(WORK REQUIRED):
Where an entry contains a picture, omit the picture and repeat the rest exactly.

----------

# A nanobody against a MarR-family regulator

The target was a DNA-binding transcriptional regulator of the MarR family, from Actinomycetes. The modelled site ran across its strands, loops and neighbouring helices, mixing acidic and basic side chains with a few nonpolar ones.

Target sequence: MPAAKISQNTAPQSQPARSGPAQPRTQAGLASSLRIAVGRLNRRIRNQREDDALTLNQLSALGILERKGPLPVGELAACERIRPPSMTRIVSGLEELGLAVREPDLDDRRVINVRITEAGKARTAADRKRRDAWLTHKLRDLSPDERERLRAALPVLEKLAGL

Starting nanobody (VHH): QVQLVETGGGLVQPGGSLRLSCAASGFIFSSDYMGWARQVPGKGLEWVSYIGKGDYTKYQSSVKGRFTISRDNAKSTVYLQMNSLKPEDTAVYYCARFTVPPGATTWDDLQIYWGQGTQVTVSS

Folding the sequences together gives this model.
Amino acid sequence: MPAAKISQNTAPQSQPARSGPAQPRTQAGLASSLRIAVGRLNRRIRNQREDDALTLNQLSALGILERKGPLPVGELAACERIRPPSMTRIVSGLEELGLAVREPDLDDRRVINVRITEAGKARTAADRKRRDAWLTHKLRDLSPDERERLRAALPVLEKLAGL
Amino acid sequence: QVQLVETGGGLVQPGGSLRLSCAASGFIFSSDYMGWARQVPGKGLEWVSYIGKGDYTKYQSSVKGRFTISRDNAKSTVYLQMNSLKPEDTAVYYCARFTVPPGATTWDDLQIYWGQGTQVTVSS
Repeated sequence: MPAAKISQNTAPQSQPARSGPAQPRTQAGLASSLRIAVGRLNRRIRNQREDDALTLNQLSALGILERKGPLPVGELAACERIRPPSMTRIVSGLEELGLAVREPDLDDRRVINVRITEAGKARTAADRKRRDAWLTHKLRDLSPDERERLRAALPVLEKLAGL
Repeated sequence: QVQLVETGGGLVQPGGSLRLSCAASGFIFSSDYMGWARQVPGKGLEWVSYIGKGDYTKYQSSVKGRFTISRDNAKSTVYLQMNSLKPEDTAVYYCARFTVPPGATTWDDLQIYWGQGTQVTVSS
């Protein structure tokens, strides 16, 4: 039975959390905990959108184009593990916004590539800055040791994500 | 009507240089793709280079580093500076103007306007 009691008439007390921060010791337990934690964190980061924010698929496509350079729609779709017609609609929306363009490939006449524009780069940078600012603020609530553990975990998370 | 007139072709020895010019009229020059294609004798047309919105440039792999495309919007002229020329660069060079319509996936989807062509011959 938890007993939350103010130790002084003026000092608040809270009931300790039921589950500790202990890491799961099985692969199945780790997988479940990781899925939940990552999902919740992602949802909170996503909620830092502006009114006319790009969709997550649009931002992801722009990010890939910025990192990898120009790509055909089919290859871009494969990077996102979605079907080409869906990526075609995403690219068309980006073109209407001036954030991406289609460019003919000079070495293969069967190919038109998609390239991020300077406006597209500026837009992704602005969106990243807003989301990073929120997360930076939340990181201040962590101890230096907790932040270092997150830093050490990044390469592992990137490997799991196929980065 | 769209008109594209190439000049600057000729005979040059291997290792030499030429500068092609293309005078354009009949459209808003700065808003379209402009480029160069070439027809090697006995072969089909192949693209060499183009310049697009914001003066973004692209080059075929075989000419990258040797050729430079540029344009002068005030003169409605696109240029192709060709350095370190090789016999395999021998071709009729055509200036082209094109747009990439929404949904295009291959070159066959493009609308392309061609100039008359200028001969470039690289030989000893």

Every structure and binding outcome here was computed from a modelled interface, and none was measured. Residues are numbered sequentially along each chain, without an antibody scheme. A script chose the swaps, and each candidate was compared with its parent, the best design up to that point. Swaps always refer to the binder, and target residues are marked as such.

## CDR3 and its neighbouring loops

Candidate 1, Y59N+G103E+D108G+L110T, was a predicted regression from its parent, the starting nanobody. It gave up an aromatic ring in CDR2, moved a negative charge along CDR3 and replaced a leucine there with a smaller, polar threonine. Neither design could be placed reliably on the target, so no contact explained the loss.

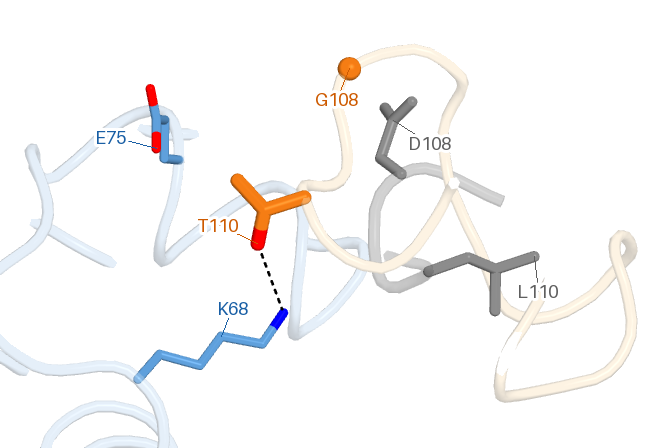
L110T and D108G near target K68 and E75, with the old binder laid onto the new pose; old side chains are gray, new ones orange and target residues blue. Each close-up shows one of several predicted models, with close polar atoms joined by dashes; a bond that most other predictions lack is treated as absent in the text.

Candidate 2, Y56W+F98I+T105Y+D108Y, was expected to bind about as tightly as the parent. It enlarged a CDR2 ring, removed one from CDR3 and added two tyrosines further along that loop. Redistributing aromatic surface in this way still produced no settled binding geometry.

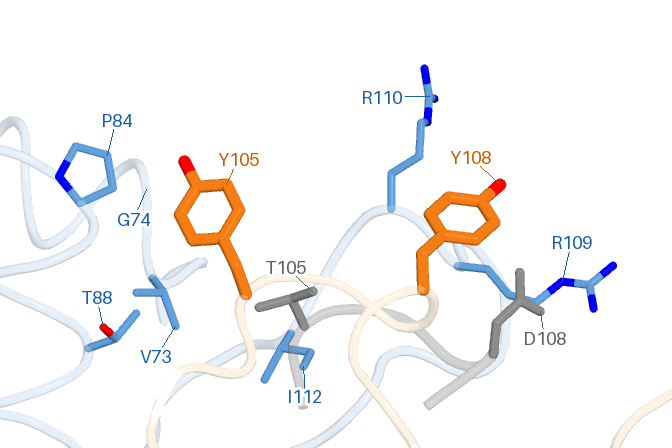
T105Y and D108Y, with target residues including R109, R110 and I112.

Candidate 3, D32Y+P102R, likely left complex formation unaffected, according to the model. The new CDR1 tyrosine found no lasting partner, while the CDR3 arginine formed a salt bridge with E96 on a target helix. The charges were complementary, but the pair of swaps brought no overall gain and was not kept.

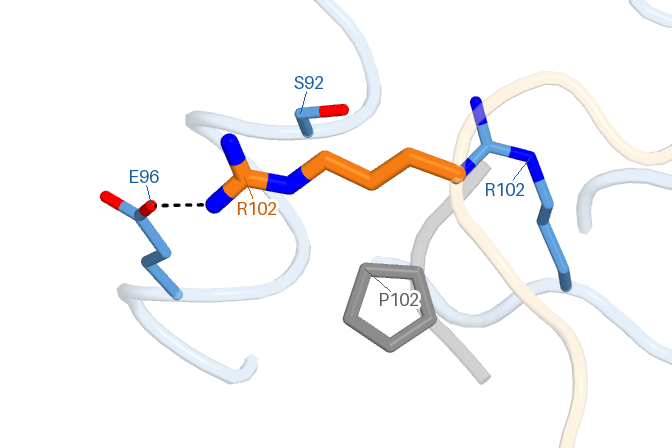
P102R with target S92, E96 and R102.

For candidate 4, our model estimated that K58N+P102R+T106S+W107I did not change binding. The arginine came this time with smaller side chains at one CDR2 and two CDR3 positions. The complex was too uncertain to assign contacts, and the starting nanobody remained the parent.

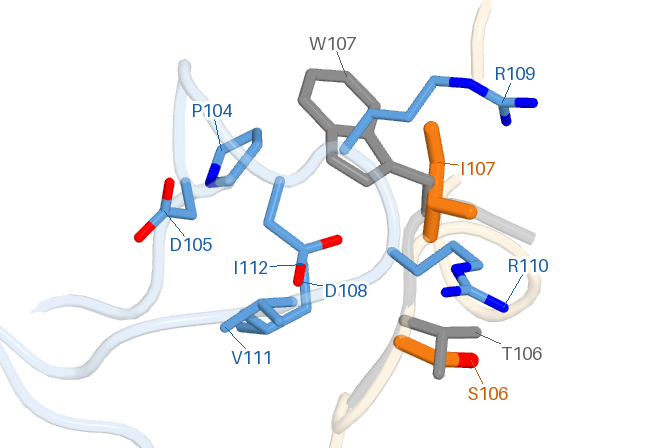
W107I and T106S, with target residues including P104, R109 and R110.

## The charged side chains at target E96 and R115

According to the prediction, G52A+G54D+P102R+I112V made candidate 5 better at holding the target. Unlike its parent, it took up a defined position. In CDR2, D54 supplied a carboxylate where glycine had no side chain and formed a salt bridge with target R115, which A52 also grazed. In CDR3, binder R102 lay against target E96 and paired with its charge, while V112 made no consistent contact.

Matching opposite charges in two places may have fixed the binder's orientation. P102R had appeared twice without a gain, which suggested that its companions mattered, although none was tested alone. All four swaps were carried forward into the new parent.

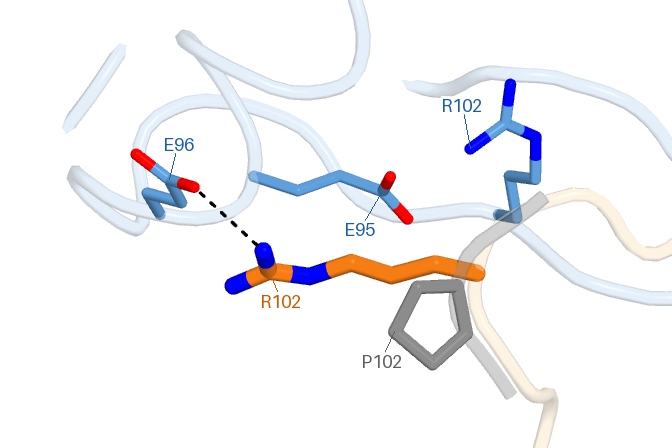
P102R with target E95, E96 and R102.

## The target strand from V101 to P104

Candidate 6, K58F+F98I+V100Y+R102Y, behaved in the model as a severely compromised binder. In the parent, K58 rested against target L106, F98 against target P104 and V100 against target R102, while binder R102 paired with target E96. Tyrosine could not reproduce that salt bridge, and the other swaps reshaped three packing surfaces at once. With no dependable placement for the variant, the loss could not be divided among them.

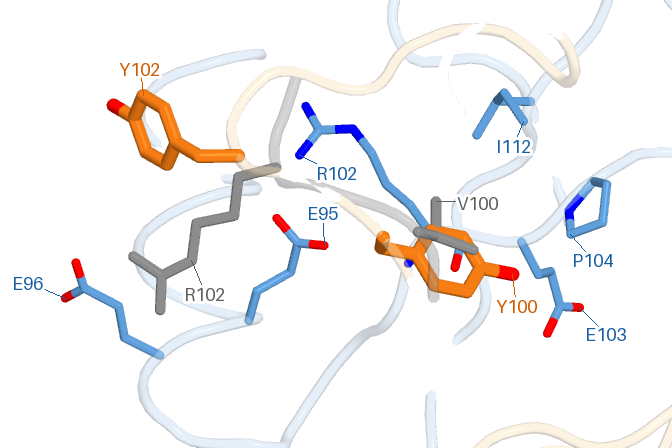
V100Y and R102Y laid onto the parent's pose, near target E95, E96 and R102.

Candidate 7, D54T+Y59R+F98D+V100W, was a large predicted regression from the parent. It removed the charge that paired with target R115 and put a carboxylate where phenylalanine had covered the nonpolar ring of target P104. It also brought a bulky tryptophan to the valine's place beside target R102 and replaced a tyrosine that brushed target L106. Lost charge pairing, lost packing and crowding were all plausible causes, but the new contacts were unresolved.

----------

(WRITTEN SOLUTION):
# A nanobody against a MarR-family regulator

The target was a DNA-binding transcriptional regulator of the MarR family, from Actinomycetes. The modelled site ran across its strands, loops and neighbouring helices, mixing acidic and basic side chains with a few nonpolar ones.

Target sequence: MPAAKISQNTAPQSQPARSGPAQPRTQAGLASSLRIAVGRLNRRIRNQREDDALTLNQLSALGILERKGPLPVGELAACERIRPPSMTRIVSGLEELGLAVREPDLDDRRVINVRITEAGKARTAADRKRRDAWLTHKLRDLSPDERERLRAALPVLEKLAGL

Starting nanobody (VHH): QVQLVETGGGLVQPGGSLRLSCAASGFIFSSDYMGWARQVPGKGLEWVSYIGKGDYTKYQSSVKGRFTISRDNAKSTVYLQMNSLKPEDTAVYYCARFTVPPGATTWDDLQIYWGQGTQVTVSS

Folding the sequences together gives this model.
Amino acid sequence: MPAAKISQNTAPQSQPARSGPAQPRTQAGLASSLRIAVGRLNRRIRNQREDDALTLNQLSALGILERKGPLPVGELAACERIRPPSMTRIVSGLEELGLAVREPDLDDRRVINVRITEAGKARTAADRKRRDAWLTHKLRDLSPDERERLRAALPVLEKLAGL
Amino acid sequence: QVQLVETGGGLVQPGGSLRLSCAASGFIFSSDYMGWARQVPGKGLEWVSYIGKGDYTKYQSSVKGRFTISRDNAKSTVYLQMNSLKPEDTAVYYCARFTVPPGATTWDDLQIYWGQGTQVTVSS
Repeated sequence: MPAAKISQNTAPQSQPARSGPAQPRTQAGLASSLRIAVGRLNRRIRNQREDDALTLNQLSALGILERKGPLPVGELAACERIRPPSMTRIVSGLEELGLAVREPDLDDRRVINVRITEAGKARTAADRKRRDAWLTHKLRDLSPDERERLRAALPVLEKLAGL
Repeated sequence: QVQLVETGGGLVQPGGSLRLSCAASGFIFSSDYMGWARQVPGKGLEWVSYIGKGDYTKYQSSVKGRFTISRDNAKSTVYLQMNSLKPEDTAVYYCARFTVPPGATTWDDLQIYWGQGTQVTVSS
């Protein structure tokens, strides 16, 4: 039975959390905990959108184009593990916004590539800055040791994500 | 009507240089793709280079580093500076103007306007 009691008439007390921060010791337990934690964190980061924010698929496509350079729609779709017609609609929306363009490939006449524009780069940078600012603020609530553990975990998370 | 007139072709020895010019009229020059294609004798047309919105440039792999495309919007002229020329660069060079319509996936989807062509011959 938890007993939350103010130790002084003026000092608040809270009931300790039921589950500790202990890491799961099985692969199945780790997988479940990781899925939940990552999902919740992602949802909170996503909620830092502006009114006319790009969709997550649009931002992801722009990010890939910025990192990898120009790509055909089919290859871009494969990077996102979605079907080409869906990526075609995403690219068309980006073109209407001036954030991406289609460019003919000079070495293969069967190919038109998609390239991020300077406006597209500026837009992704602005969106990243807003989301990073929120997360930076939340990181201040962590101890230096907790932040270092997150830093050490990044390469592992990137490997799991196929980065 | 769209008109594209190439000049600057000729005979040059291997290792030499030429500068092609293309005078354009009949459209808003700065808003379209402009480029160069070439027809090697006995072969089909192949693209060499183009310049697009914001003066973004692209080059075929075989000419990258040797050729430079540029344009002068005030003169409605696109240029192709060709350095370190090789016999395999021998071709009729055509200036082209094109747009990439929404949904295009291959070159066959493009609308392309061609100039008359200028001969470039690289030989000893």

Every structure and binding outcome here was computed from a modelled interface, and none was measured. Residues are numbered sequentially along each chain, without an antibody scheme. A script chose the swaps, and each candidate was compared with its parent, the best design up to that point. Swaps always refer to the binder, and target residues are marked as such.

## CDR3 and its neighbouring loops

Candidate 1, Y59N+G103E+D108G+L110T, was a predicted regression from its parent, the starting nanobody. It gave up an aromatic ring in CDR2, moved a negative charge along CDR3 and replaced a leucine there with a smaller, polar threonine. Neither design could be placed reliably on the target, so no contact explained the loss.

L110T and D108G near target K68 and E75, with the old binder laid onto the new pose; old side chains are gray, new ones orange and target residues blue. Each close-up shows one of several predicted models, with close polar atoms joined by dashes; a bond that most other predictions lack is treated as absent in the text.

Candidate 2, Y56W+F98I+T105Y+D108Y, was expected to bind about as tightly as the parent. It enlarged a CDR2 ring, removed one from CDR3 and added two tyrosines further along that loop. Redistributing aromatic surface in this way still produced no settled binding geometry.

T105Y and D108Y, with target residues including R109, R110 and I112.

Candidate 3, D32Y+P102R, likely left complex formation unaffected, according to the model. The new CDR1 tyrosine found no lasting partner, while the CDR3 arginine formed a salt bridge with E96 on a target helix. The charges were complementary, but the pair of swaps brought no overall gain and was not kept.

P102R with target S92, E96 and R102.

For candidate 4, our model estimated that K58N+P102R+T106S+W107I did not change binding. The arginine came this time with smaller side chains at one CDR2 and two CDR3 positions. The complex was too uncertain to assign contacts, and the starting nanobody remained the parent.

W107I and T106S, with target residues including P104, R109 and R110.

## The charged side chains at target E96 and R115

According to the prediction, G52A+G54D+P102R+I112V made candidate 5 better at holding the target. Unlike its parent, it took up a defined position. In CDR2, D54 supplied a carboxylate where glycine had no side chain and formed a salt bridge with target R115, which A52 also grazed. In CDR3, binder R102 lay against target E96 and paired with its charge, while V112 made no consistent contact.

Matching opposite charges in two places may have fixed the binder's orientation. P102R had appeared twice without a gain, which suggested that its companions mattered, although none was tested alone. All four swaps were carried forward into the new parent.

P102R with target E95, E96 and R102.

## The target strand from V101 to P104

Candidate 6, K58F+F98I+V100Y+R102Y, behaved in the model as a severely compromised binder. In the parent, K58 rested against target L106, F98 against target P104 and V100 against target R102, while binder R102 paired with target E96. Tyrosine could not reproduce that salt bridge, and the other swaps reshaped three packing surfaces at once. With no dependable placement for the variant, the loss could not be divided among them.

V100Y and R102Y laid onto the parent's pose, near target E95, E96 and R102.

Candidate 7, D54T+Y59R+F98D+V100W, was a large predicted regression from the parent. It removed the charge that paired with target R115 and put a carboxylate where phenylalanine had covered the nonpolar ring of target P104. It also brought a bulky tryptophan to the valine's place beside target R102 and replaced a tyrosine that brushed target L106. Lost charge pairing, lost packing and crowding were all plausible causes, but the new contacts were unresolved.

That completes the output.